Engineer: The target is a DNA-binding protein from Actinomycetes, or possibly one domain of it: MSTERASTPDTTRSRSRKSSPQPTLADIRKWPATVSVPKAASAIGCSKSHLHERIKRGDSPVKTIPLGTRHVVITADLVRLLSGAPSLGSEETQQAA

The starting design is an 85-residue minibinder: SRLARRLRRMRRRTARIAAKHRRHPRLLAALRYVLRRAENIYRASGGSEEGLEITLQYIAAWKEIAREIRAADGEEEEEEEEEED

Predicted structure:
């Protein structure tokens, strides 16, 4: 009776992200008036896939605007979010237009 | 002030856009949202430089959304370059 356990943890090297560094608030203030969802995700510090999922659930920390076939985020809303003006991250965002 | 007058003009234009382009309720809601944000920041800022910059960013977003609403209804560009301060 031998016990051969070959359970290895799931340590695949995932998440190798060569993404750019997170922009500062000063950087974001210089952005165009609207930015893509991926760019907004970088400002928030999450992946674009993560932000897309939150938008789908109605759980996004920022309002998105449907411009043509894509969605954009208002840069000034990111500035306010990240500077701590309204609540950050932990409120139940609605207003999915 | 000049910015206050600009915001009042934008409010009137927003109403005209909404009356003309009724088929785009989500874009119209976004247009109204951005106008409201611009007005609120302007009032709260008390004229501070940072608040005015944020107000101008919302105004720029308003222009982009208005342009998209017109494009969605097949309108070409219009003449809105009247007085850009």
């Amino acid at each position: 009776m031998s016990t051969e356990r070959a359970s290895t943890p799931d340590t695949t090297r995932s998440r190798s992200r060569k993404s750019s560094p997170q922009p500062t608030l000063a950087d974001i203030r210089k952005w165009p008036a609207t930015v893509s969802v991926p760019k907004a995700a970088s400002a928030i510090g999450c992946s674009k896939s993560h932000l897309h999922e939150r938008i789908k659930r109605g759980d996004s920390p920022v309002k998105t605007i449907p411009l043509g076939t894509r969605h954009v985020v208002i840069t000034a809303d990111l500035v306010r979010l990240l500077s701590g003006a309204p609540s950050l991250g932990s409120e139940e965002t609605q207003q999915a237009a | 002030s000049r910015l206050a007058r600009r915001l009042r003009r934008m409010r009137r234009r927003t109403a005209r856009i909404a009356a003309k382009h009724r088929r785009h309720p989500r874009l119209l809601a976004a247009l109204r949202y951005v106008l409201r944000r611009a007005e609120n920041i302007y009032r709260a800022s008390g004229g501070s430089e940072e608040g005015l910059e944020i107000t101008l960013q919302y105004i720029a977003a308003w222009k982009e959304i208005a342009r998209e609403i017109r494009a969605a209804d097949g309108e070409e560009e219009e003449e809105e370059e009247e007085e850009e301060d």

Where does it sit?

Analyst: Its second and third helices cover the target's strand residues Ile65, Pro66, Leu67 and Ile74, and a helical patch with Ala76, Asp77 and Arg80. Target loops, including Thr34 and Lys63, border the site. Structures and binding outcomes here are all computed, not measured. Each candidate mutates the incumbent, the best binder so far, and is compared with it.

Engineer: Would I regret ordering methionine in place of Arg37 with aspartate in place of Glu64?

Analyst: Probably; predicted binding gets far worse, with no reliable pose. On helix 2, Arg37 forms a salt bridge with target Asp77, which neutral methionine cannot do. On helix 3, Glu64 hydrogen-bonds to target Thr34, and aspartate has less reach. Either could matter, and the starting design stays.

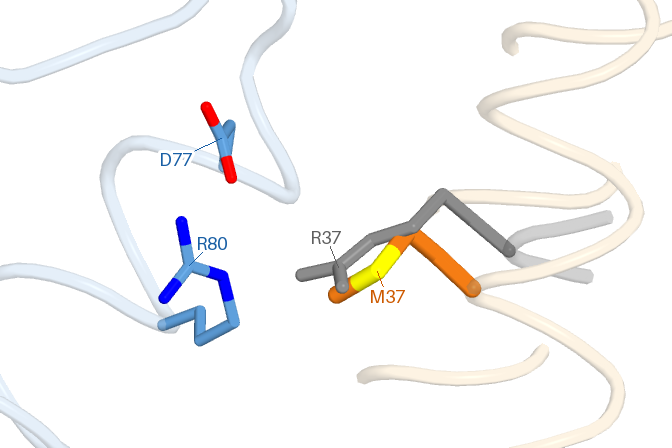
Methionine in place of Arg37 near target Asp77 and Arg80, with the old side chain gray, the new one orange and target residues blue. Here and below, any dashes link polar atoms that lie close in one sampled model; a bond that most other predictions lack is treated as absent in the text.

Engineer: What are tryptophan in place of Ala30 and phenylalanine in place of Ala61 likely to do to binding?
--
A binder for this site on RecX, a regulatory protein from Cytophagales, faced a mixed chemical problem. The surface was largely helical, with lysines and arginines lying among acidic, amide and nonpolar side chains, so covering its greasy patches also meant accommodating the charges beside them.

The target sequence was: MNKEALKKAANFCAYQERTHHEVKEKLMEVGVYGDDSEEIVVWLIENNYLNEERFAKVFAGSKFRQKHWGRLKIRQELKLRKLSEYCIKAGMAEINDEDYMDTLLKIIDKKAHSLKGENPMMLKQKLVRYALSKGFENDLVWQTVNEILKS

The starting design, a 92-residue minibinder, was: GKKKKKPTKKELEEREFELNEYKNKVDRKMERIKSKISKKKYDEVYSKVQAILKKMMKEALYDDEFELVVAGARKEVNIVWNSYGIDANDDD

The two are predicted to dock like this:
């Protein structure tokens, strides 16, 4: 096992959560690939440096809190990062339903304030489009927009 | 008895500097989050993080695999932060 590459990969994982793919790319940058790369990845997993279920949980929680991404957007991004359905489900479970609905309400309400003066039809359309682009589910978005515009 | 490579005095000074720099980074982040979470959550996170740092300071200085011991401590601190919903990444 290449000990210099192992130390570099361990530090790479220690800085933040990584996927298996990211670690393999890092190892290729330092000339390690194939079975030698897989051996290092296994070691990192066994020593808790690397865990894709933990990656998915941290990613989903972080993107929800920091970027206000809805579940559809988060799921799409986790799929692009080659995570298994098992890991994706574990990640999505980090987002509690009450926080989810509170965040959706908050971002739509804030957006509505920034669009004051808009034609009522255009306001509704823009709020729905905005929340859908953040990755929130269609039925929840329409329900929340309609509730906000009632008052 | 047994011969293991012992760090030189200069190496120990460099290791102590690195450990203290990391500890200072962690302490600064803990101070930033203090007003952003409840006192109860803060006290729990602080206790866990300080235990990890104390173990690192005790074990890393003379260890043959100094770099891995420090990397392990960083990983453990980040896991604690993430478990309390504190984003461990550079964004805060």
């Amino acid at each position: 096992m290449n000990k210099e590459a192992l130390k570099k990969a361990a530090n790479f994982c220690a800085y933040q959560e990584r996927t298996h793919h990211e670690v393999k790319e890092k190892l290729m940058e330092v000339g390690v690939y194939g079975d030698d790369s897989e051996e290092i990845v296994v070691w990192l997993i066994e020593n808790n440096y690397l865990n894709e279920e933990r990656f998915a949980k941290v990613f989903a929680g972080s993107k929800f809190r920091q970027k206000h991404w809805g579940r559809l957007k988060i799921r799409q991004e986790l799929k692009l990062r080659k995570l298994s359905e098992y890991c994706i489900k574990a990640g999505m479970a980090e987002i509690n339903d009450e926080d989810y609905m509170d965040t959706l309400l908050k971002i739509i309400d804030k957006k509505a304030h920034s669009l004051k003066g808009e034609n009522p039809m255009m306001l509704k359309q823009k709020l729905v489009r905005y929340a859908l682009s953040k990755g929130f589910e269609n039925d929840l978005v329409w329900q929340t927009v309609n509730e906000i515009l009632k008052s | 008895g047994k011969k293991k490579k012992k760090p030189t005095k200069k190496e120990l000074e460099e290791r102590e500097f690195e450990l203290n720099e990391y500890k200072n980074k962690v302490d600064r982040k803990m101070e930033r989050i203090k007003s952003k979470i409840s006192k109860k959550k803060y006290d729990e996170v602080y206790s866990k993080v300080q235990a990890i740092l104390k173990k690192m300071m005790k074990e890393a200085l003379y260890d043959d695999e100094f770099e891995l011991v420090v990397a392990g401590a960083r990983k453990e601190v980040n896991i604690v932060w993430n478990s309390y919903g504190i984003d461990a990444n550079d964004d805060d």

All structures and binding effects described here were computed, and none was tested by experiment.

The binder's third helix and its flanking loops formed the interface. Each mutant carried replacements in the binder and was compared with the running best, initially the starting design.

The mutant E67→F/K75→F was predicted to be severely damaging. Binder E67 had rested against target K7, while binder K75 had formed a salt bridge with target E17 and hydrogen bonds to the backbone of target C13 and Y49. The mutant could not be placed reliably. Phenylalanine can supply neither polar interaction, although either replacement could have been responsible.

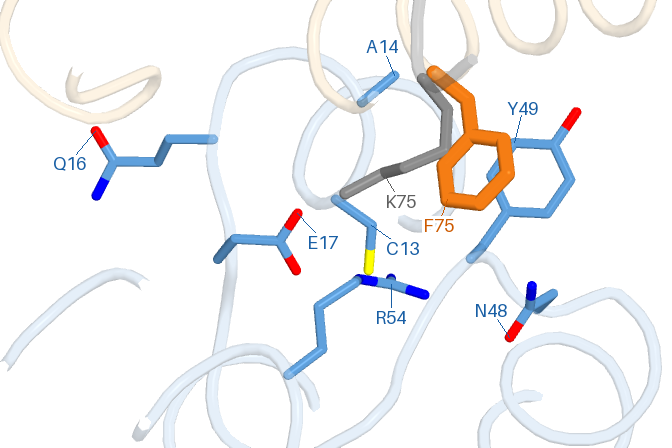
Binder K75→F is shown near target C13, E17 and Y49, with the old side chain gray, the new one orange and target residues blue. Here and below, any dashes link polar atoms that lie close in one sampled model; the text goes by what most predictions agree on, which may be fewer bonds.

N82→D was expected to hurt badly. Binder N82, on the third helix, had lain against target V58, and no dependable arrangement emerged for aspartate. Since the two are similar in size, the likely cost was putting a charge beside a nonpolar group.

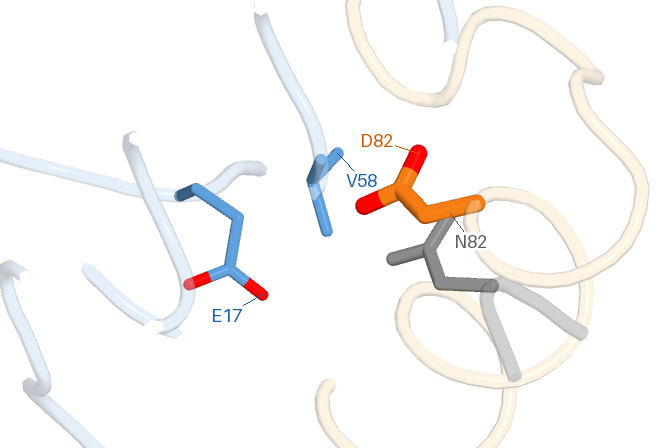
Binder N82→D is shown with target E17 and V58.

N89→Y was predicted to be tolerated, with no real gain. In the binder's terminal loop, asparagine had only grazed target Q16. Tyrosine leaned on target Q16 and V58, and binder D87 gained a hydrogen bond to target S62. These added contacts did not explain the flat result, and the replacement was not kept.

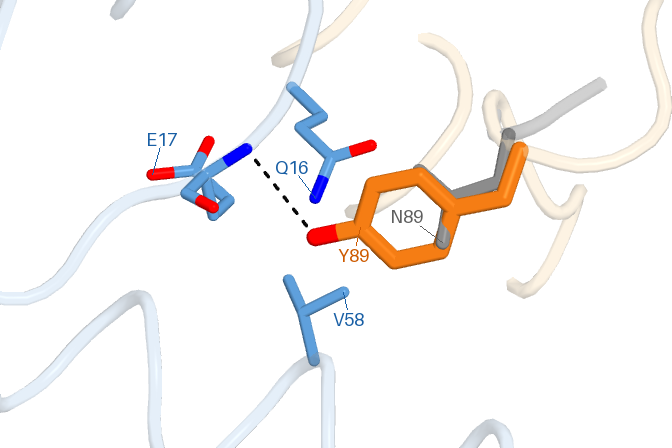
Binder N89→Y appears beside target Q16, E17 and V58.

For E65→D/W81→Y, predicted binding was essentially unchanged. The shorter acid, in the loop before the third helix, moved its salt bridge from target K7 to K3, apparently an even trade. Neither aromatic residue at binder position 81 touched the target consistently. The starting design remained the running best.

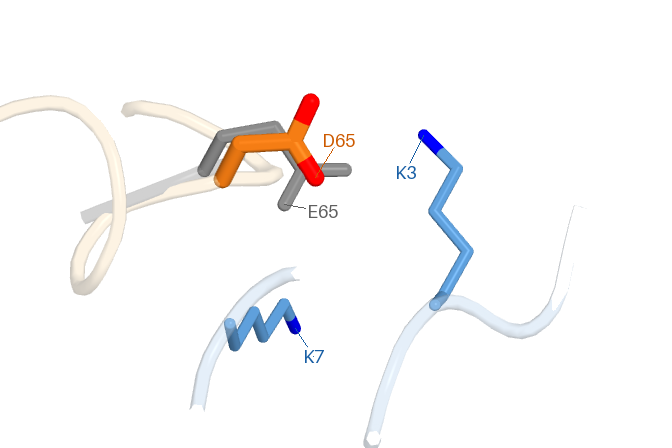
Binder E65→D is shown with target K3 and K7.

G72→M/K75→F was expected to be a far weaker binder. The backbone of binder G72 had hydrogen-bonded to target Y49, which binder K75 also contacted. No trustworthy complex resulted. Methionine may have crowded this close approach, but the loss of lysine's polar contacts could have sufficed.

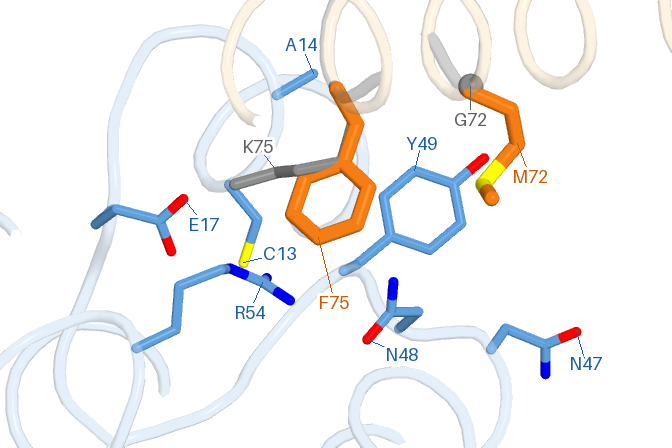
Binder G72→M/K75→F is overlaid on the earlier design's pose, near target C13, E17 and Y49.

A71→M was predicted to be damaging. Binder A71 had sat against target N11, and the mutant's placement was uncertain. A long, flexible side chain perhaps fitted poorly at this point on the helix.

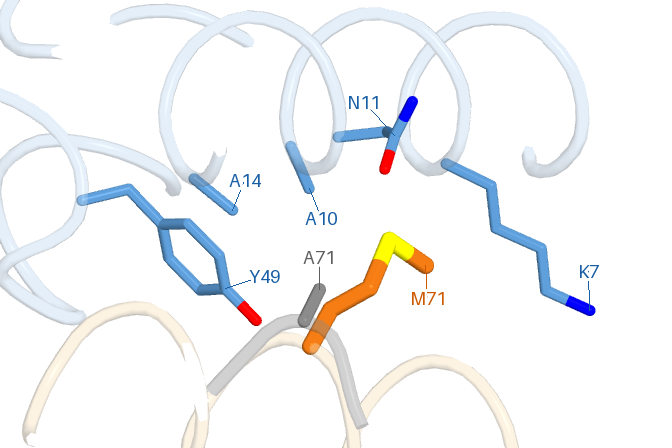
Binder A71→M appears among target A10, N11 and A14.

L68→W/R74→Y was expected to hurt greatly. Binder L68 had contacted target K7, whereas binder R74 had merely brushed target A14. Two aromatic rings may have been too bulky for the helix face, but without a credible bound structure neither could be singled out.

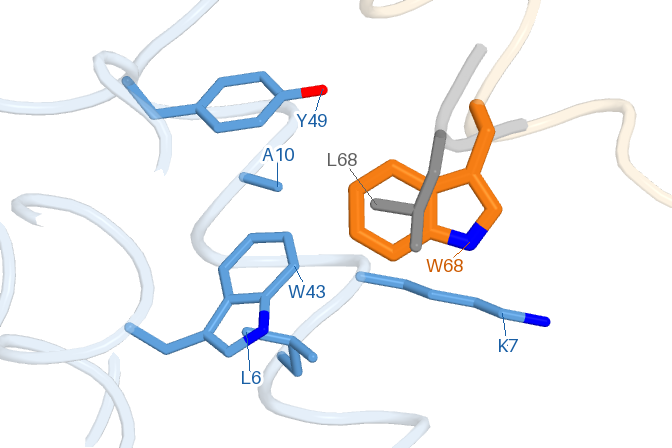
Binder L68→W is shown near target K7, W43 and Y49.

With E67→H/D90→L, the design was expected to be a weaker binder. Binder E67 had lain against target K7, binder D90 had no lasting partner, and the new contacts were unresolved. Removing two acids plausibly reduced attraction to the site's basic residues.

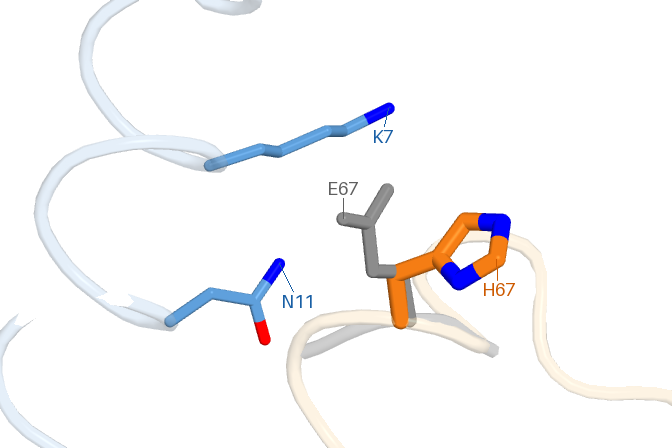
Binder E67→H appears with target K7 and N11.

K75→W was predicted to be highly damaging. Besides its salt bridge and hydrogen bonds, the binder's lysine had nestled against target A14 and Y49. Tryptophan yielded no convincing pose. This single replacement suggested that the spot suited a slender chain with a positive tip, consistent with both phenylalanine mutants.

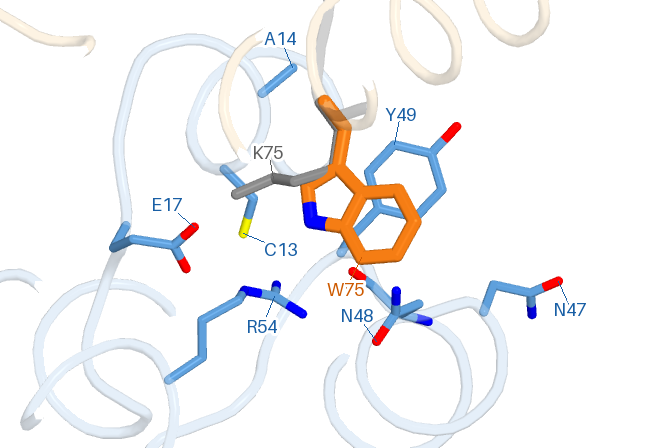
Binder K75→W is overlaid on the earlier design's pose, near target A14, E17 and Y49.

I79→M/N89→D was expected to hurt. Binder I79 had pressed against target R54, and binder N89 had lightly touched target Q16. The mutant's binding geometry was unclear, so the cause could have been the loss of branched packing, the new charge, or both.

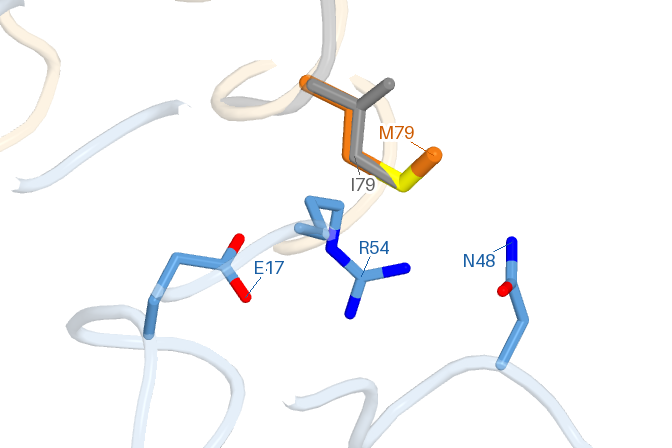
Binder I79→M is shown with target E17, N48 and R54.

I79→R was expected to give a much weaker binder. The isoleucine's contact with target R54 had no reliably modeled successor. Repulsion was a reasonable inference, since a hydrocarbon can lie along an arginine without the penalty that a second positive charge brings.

#### [Required work]
In the records above, find the line with "Engineer: The target"; write out exactly that line and each one after it, stopping after the line with "16, 4: 009776992200008036896939605007979010237009".

#### [Output for this task]
Engineer: The target is a DNA-binding protein from Actinomycetes, or possibly one domain of it: MSTERASTPDTTRSRSRKSSPQPTLADIRKWPATVSVPKAASAIGCSKSHLHERIKRGDSPVKTIPLGTRHVVITADLVRLLSGAPSLGSEETQQAA

The starting design is an 85-residue minibinder: SRLARRLRRMRRRTARIAAKHRRHPRLLAALRYVLRRAENIYRASGGSEEGLEITLQYIAAWKEIAREIRAADGEEEEEEEEEED

Predicted structure:
């Protein structure tokens, strides 16, 4: 009776992200008036896939605007979010237009 | 002030856009949202430089959304370059 356990943890090297560094608030203030969802995700510090999922659930920390076939985020809303003006991250965002 | 007058003009234009382009309720809601944000920041800022910059960013977003609403209804560009301060 031998016990051969070959359970290895799931340590695949995932998440190798060569993404750019997170922009500062000063950087974001210089952005165009609207930015893509991926760019907004970088400002928030999450992946674009993560932000897309939150938008789908109605759980996004920022309002998105449907411009043509894509969605954009208002840069000034990111500035306010990240500077701590309204609540950050932990409120139940609605207003999915 | 000049910015206050600009915001009042934008409010009137927003109403005209909404009356003309009724088929785009989500874009119209976004247009109204951005106008409201611009007005609120302007009032709260008390004229501070940072608040005015944020107000101008919302105004720029308003222009982009208005342009998209017109494009969605097949309108070409219009003449809105009247007085850009």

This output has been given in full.